Problem related to the integration

Question

Recently I read that $$\int_{-p^{2}}^{+p^{2}} \frac{1}{\sqrt{x^{2}-p^{2}}}dx$$ tends to a finite real number as $p \to 0$. Can anyone explain me why this is true?

Answer 1

For $-1 < p < 1$, the integral

$$I(p) := \int_{-p^2}^{p^2} \frac{1}{\sqrt{x^2-p^2}}\,dx$$

has a purely imaginary value, since the radicand $x^2 - p^2$ is negative. Nevertheless, $\lim\limits_{p\to 0} I(p) = 0 \in \mathbb{R}$. Broadly, we can argue that the integrand has roughly the value $\pm \frac{i}{p}$, the sign depending on the chosen branch of the square root, and since the length of the interval of integration is $2p^2$, we have $I(p) \approx \pm 2ip \to 0$.

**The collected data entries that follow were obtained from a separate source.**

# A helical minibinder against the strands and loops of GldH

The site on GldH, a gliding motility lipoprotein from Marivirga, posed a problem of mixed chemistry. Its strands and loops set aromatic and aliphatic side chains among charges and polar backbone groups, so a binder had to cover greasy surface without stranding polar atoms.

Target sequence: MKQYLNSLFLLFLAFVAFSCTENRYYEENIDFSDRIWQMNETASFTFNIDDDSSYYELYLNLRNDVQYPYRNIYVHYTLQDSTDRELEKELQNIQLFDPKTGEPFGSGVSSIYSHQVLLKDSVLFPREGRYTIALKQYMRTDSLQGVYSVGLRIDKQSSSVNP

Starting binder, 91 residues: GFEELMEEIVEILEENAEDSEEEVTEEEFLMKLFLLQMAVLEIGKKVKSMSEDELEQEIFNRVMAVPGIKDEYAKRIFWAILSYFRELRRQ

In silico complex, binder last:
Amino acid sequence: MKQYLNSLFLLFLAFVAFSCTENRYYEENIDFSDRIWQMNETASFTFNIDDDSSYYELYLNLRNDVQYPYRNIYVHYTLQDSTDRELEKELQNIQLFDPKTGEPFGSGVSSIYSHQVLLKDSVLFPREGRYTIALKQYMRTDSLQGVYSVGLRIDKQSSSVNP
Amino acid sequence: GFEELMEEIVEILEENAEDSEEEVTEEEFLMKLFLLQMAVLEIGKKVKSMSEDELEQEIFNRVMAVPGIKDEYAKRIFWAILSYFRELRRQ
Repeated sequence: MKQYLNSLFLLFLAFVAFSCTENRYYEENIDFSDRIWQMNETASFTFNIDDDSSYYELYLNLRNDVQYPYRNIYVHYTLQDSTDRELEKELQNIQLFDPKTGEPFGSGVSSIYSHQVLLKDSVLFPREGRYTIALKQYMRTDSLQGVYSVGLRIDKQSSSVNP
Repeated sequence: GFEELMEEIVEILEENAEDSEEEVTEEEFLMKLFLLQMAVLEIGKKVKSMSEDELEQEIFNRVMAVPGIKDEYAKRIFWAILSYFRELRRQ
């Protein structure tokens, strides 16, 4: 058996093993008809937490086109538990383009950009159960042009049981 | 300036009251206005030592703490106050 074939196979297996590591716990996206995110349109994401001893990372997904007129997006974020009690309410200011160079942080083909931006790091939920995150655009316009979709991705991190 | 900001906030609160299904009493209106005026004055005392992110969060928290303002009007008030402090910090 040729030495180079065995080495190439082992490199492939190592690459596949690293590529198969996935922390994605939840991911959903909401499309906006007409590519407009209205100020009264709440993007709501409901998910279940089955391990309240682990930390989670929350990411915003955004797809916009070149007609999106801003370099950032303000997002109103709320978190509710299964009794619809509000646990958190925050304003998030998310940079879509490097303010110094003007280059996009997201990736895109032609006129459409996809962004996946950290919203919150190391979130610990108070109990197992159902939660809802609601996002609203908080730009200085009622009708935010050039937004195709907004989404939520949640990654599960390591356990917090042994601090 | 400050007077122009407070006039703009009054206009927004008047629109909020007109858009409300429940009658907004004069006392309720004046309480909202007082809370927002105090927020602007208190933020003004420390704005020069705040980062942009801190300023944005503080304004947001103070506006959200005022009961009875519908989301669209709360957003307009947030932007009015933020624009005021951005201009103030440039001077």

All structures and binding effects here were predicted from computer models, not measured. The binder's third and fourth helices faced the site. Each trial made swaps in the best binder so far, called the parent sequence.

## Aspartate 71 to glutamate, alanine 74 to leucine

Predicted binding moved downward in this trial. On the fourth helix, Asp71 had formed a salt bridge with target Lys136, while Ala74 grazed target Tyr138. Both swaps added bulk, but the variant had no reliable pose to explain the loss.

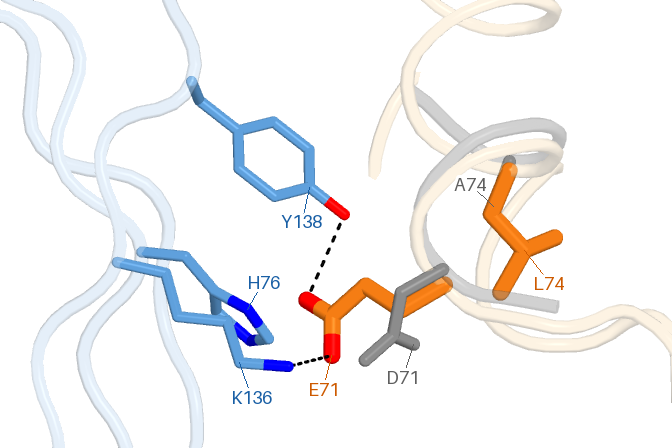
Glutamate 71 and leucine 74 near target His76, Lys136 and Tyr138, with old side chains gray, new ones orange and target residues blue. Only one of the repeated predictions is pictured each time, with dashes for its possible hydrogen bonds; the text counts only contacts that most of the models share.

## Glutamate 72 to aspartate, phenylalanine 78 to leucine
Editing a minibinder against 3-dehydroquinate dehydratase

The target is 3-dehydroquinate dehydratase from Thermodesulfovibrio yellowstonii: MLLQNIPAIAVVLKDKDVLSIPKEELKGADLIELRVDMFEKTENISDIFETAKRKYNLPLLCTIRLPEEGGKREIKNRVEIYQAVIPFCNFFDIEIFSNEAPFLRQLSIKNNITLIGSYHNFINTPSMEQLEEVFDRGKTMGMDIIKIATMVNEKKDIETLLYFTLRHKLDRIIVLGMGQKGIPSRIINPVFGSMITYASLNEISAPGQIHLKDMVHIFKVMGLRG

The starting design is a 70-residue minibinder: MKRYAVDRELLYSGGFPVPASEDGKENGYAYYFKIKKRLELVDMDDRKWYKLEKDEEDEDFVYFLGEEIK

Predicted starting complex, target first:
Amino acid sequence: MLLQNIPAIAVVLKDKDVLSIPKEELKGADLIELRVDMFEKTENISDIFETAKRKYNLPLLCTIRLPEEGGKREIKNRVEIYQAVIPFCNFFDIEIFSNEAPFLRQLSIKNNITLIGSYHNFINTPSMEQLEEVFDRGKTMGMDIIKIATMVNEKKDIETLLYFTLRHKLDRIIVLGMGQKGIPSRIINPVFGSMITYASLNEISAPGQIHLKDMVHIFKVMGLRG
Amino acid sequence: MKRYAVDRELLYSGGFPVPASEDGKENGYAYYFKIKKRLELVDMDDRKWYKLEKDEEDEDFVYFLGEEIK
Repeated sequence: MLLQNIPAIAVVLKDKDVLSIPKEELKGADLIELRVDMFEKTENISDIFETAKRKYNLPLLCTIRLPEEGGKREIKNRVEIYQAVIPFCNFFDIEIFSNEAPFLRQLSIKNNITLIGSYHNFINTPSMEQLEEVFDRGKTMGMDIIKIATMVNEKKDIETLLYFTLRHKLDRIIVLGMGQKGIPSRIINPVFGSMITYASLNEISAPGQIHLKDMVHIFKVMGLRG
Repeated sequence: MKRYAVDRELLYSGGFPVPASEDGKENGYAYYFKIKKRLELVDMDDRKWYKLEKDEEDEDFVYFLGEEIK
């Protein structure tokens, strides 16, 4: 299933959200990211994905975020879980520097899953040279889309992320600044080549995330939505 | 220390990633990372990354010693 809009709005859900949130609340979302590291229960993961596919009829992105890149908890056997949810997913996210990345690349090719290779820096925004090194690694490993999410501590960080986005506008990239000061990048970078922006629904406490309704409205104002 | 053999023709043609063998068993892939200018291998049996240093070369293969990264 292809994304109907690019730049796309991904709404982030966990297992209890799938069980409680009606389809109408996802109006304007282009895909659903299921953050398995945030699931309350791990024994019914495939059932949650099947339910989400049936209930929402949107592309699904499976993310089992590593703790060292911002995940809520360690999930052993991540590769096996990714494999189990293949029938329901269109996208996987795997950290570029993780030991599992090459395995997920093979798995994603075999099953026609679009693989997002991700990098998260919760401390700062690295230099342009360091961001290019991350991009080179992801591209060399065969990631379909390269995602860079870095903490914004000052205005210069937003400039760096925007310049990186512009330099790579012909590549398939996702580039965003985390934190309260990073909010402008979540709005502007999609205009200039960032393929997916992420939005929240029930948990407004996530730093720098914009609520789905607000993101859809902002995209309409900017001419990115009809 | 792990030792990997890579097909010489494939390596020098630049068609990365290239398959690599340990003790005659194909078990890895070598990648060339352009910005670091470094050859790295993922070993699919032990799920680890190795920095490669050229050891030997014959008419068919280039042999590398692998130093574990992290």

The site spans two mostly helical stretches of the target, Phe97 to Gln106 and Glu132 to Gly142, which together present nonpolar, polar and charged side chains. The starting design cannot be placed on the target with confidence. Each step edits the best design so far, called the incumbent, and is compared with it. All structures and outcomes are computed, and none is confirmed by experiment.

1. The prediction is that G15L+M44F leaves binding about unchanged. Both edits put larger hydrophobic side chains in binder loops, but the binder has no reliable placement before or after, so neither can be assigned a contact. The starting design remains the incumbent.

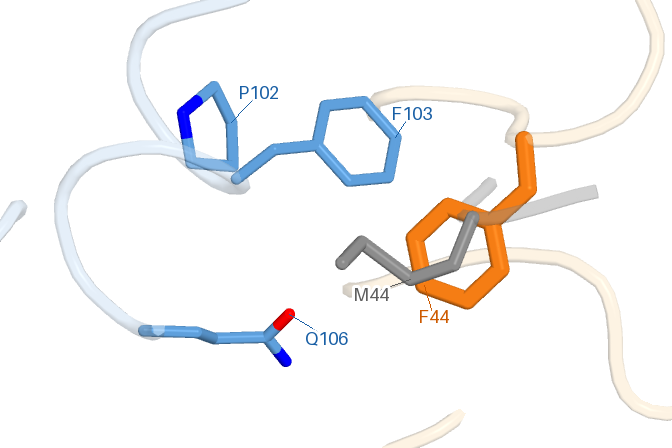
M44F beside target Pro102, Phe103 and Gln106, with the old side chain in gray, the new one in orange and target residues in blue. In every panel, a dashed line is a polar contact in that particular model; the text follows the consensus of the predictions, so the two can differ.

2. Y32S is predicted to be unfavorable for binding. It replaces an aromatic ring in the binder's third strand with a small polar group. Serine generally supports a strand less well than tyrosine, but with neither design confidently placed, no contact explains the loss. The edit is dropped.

More precisely, we can substitute $x = py$, and obtain

$$I(p) = \int_{-\lvert p\rvert}^{\lvert p\rvert} \frac{1}{\sqrt{y^2-1}}\,dy.$$

In this form, it should be evident that $\lim\limits_{p\to 0} I(p) = 0$, since the integrand doesn't depend on $p$, and the interval of integration still shrinks to a single point.